What is expected: A single stretch of the material below is to be transcribed exactly, starting at the line with "Our target is" and ending after the line with "Here is the".

Records provided:
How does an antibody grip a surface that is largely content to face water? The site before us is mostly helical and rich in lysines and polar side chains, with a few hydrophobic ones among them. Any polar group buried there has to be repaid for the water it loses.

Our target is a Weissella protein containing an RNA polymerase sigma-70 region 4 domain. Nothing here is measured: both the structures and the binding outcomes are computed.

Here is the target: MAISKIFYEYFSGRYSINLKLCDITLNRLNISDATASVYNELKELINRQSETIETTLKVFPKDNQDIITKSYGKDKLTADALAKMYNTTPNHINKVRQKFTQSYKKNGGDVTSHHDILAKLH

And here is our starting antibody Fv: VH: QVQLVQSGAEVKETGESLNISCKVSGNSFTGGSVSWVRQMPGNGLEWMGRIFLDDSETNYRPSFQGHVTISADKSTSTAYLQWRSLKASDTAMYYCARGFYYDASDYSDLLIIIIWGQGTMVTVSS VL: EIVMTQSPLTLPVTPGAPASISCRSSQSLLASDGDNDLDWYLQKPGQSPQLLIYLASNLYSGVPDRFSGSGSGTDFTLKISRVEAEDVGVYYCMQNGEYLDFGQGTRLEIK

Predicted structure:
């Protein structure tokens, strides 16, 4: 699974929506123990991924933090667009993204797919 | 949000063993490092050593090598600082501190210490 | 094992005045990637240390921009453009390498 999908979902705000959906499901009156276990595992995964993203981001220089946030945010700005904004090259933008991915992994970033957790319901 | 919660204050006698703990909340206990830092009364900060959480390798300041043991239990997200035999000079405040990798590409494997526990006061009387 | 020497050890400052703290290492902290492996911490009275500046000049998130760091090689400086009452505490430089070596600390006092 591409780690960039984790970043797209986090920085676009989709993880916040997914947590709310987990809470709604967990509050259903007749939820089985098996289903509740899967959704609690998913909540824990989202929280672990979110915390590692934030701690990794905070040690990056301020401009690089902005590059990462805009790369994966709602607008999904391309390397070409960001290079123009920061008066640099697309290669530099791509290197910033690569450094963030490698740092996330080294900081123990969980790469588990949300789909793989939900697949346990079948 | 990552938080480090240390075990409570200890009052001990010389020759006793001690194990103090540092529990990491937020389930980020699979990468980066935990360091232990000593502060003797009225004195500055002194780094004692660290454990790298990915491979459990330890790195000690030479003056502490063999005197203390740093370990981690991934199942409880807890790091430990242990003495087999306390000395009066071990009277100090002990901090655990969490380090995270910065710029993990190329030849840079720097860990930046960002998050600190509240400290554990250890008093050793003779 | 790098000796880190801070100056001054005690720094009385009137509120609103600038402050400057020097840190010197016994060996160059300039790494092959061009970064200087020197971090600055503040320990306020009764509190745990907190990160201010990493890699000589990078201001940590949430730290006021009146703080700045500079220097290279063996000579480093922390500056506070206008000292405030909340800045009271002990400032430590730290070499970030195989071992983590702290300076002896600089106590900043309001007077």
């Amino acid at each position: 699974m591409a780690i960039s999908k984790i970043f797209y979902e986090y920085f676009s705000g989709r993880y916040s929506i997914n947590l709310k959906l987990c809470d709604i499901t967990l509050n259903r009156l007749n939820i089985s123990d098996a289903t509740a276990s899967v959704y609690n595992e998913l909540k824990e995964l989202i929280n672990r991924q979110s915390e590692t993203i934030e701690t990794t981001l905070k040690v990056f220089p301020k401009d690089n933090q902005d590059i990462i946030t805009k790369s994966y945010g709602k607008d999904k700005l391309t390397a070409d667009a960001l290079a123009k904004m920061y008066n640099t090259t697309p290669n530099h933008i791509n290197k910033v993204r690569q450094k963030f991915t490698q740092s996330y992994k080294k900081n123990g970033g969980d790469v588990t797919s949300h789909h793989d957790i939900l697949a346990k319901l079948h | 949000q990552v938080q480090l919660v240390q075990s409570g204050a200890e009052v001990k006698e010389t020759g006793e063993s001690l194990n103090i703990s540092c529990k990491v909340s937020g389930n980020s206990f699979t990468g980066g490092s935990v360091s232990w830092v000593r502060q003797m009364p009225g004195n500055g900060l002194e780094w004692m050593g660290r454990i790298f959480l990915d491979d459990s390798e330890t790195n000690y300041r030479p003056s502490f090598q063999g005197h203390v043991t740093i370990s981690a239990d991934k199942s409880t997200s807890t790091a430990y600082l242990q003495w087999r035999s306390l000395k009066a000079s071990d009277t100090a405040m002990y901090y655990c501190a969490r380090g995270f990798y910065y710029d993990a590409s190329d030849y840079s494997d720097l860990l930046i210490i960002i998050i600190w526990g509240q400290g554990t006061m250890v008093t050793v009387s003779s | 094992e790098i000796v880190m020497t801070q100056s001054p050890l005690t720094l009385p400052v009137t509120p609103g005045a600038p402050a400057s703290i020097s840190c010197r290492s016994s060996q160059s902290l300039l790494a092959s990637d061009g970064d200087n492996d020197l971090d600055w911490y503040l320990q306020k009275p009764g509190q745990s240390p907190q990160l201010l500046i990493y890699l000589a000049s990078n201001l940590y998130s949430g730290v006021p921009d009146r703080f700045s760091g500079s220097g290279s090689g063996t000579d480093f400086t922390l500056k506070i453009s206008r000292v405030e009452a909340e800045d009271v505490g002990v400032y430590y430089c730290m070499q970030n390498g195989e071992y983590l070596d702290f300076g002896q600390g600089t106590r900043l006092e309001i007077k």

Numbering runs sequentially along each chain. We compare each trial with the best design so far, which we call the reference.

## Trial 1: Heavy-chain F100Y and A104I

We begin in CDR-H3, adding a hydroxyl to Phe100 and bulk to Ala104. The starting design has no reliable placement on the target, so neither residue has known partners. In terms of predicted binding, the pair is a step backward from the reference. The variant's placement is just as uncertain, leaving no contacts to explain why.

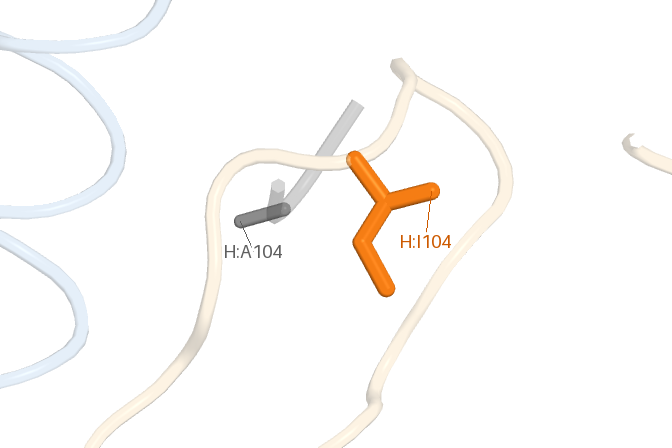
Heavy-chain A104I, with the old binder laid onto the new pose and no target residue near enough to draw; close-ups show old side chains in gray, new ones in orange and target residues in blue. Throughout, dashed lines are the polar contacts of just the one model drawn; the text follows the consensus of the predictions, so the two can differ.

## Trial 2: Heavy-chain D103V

Written solution:
Our target is a Weissella protein containing an RNA polymerase sigma-70 region 4 domain. Nothing here is measured: both the structures and the binding outcomes are computed.

Here is the target: MAISKIFYEYFSGRYSINLKLCDITLNRLNISDATASVYNELKELINRQSETIETTLKVFPKDNQDIITKSYGKDKLTADALAKMYNTTPNHINKVRQKFTQSYKKNGGDVTSHHDILAKLH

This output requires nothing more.